La relación entre el obispo y el general no estaba exenta de desacuerdos. Tras el fallecimiento de su primera mujer, Bonifacio había pensado abandonar el siglo y retirarse a un monasterio. Pero San Agustín y Alipio lo habían disuadido. Su misión consistía en seguir en el ejército para defender a la Iglesia a fin de que los cristianos pudiesen llevar «una vida tranquila y sin alteraciones con toda piedad y dignidad».
Con todo, el general se había dejado arrastrar por las disputas en pos del poder. En el año 427 San Agustín le dirigió una severa carta en la que le recordaba sus antiguas promesas, le recriminaba sus actitudes mundanas y le preguntaba cómo podía ser que ejerciendo tanta autoridad y tan numeroso ejército los pueblos bárbaros devastaran impunemente África. Reconocía San Agustín que el origen de semejante calamidad estaba en los pecados de los hombres, pero amonestaba a Bonifacio a no convertirse él mismo en inicuo instrumento del castigo divino (Epistula 220 ad Bonifacium).
Ante los muros de Hipona, aquellas palabras debieron de regresar a la memoria del general. Las luchas internas eran incesantes.

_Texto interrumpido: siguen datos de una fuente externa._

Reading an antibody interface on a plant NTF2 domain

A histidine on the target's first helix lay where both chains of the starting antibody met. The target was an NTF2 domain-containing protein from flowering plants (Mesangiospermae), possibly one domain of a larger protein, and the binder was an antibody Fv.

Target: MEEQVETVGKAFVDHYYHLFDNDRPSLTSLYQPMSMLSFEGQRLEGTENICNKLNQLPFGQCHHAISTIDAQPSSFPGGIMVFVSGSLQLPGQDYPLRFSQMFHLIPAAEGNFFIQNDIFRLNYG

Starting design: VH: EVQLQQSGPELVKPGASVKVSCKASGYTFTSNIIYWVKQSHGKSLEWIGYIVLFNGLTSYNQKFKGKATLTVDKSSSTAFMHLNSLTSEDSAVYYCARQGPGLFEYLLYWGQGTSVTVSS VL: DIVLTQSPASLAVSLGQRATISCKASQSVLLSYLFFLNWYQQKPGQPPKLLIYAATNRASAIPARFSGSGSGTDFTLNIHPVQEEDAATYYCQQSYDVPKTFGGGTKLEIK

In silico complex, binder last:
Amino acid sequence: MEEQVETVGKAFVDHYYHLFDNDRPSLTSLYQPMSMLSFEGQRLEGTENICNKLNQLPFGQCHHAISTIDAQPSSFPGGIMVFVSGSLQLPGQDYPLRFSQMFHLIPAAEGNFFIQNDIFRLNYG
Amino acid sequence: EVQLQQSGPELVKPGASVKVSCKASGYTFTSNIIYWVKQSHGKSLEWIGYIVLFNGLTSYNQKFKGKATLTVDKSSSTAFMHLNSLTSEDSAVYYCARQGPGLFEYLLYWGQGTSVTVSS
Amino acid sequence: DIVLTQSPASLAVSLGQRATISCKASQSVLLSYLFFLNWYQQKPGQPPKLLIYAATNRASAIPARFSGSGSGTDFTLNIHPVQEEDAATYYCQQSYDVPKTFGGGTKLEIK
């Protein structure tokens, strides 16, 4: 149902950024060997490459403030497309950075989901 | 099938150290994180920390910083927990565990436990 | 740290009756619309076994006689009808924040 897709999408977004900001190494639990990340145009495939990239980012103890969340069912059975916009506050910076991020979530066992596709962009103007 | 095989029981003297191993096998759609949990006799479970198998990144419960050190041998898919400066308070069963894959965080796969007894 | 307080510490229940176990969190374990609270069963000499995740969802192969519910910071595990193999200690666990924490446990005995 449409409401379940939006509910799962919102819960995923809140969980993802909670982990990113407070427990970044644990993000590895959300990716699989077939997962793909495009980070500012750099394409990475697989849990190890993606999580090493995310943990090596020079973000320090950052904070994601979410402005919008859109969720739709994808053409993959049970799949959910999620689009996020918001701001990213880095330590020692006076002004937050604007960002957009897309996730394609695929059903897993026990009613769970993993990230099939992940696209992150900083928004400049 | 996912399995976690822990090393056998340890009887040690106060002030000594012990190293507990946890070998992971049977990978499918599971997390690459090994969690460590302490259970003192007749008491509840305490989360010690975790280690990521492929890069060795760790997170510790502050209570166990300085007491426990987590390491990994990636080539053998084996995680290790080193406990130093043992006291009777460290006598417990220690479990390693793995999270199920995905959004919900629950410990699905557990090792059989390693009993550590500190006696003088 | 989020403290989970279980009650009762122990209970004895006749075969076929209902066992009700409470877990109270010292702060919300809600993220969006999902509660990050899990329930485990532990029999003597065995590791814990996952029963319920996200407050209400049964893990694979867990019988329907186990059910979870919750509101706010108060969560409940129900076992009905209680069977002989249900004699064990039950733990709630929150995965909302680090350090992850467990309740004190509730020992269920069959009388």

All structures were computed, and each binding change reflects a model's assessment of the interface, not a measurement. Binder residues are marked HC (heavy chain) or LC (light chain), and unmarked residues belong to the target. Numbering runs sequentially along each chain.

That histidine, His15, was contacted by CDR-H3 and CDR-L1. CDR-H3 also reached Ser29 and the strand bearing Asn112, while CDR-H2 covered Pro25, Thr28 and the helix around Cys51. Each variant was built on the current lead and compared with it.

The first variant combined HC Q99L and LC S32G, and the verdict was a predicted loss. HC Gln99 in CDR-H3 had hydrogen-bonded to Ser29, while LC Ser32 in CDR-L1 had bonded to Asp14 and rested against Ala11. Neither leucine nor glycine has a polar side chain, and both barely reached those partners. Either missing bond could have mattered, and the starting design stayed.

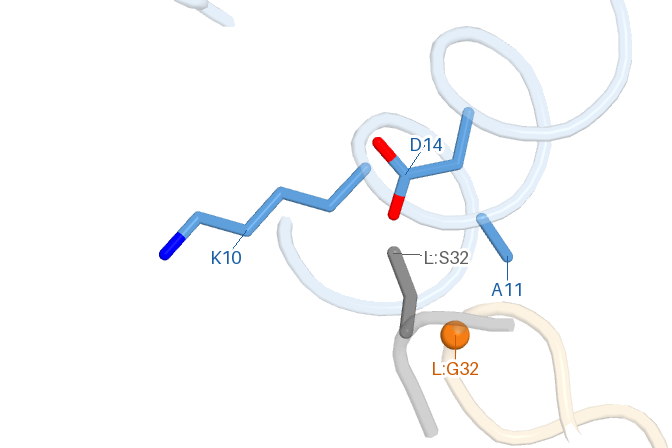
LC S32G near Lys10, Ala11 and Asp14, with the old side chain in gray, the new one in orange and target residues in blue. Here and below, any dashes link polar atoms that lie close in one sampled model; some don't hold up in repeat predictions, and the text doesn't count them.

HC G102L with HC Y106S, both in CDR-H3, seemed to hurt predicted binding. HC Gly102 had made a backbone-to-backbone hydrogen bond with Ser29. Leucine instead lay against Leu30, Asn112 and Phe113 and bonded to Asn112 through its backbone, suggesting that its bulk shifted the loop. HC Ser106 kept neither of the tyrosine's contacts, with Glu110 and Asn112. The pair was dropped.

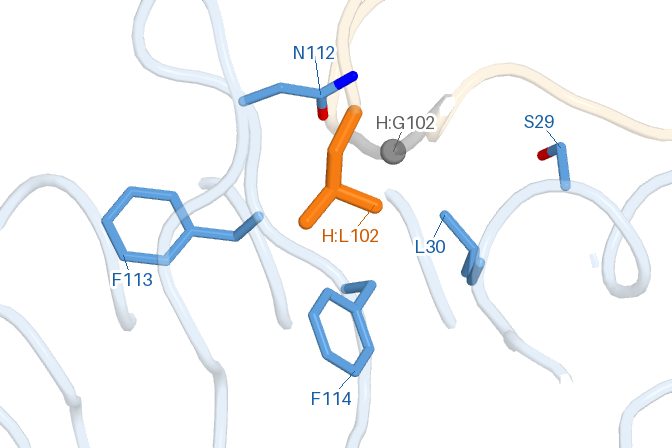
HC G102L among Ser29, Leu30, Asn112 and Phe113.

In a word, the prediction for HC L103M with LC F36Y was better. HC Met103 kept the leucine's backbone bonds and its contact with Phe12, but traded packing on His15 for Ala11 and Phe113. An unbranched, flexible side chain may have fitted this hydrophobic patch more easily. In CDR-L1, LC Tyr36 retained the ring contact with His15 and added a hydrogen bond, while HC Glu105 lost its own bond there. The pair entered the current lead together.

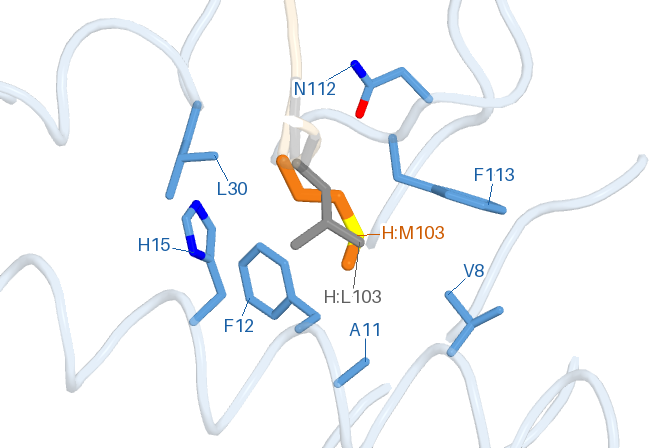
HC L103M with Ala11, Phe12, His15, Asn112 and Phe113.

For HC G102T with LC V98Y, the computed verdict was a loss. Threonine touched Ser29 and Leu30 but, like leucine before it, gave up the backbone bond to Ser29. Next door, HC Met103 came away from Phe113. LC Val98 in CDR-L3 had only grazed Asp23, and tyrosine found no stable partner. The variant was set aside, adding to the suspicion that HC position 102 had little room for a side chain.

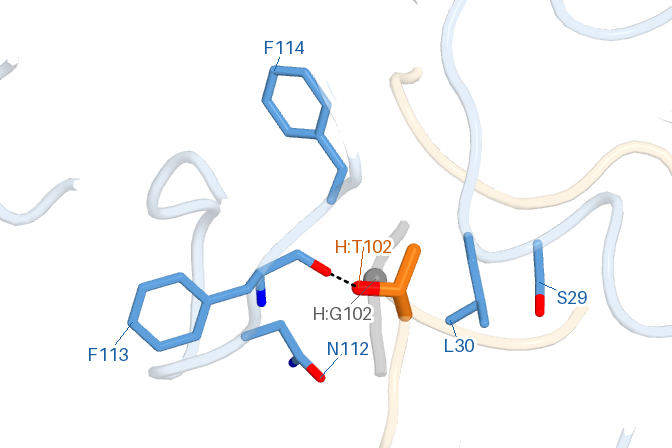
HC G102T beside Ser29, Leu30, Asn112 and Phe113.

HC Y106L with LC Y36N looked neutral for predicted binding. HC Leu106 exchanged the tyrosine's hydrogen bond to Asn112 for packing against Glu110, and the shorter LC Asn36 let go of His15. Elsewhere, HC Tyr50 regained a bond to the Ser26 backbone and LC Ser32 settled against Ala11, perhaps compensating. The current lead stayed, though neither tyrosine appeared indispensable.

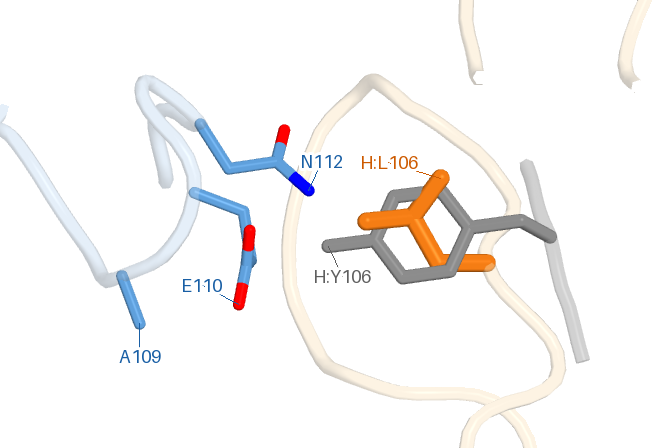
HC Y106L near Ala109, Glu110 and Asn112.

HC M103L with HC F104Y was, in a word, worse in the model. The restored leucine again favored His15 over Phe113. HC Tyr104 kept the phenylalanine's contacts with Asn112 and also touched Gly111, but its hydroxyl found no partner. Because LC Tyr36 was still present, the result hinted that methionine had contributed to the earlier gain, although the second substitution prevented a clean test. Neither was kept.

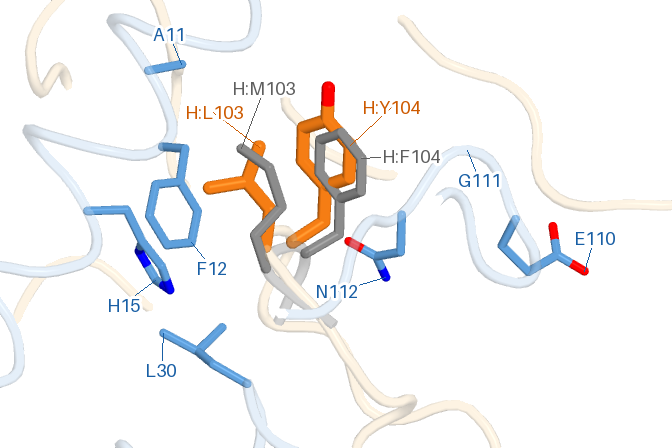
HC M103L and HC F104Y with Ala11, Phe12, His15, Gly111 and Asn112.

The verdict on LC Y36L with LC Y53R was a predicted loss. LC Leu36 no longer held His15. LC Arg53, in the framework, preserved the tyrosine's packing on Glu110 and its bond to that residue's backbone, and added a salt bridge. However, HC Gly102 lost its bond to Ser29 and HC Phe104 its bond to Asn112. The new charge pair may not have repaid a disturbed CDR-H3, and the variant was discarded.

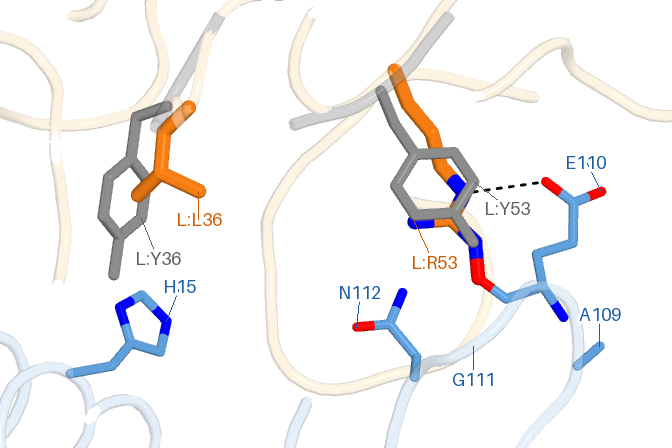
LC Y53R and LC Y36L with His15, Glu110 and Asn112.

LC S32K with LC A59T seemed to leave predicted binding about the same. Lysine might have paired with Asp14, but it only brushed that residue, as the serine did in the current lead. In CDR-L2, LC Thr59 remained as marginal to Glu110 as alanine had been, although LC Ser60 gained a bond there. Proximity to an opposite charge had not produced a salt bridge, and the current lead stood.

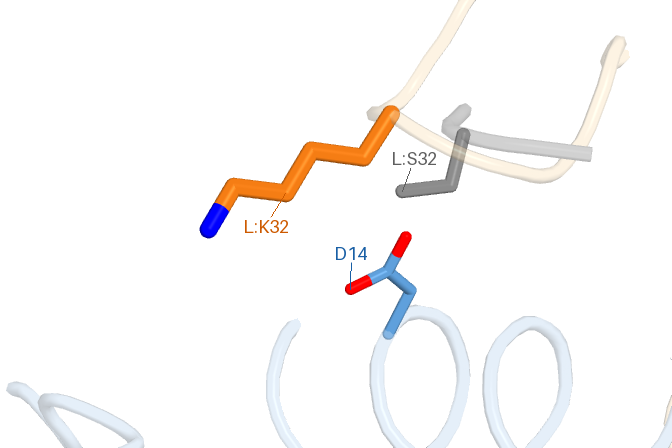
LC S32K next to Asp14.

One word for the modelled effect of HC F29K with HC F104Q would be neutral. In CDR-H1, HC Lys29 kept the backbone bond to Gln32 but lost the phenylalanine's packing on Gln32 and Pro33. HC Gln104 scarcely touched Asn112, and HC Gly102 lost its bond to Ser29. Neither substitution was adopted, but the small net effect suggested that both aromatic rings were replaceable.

Afuera, las huestes de Genserico apretaban progresivamente el asedio; por dentro, Bonifacio organizaba la resistencia mientras San Agustín sostenía al pueblo mediante la oración y con su presencia.
Uno defendía las murallas; el otro, las almas. Eran dos combates diferentes, pero orientados a un mismo fin. El obispo se había negado a abandonar a su grey. Cuando el obispo Honorato le propuso que los sacerdotes huyeran ante el avance de los bárbaros, le respondió que si pastores y fieles afrontaban un mismo peligro, no se debía abandonar a los que tenían necesidad de asistencia espiritual: «O se retiran todos a un lugar seguro, o quienes deban quedarse no sean abandonados por los que sean necesarios por su ministerio, a fin de que vivamos y padezcamos juntos lo que sea voluntad del Padre Celestial» (Epistula 228, 2-6, ad Honoratum).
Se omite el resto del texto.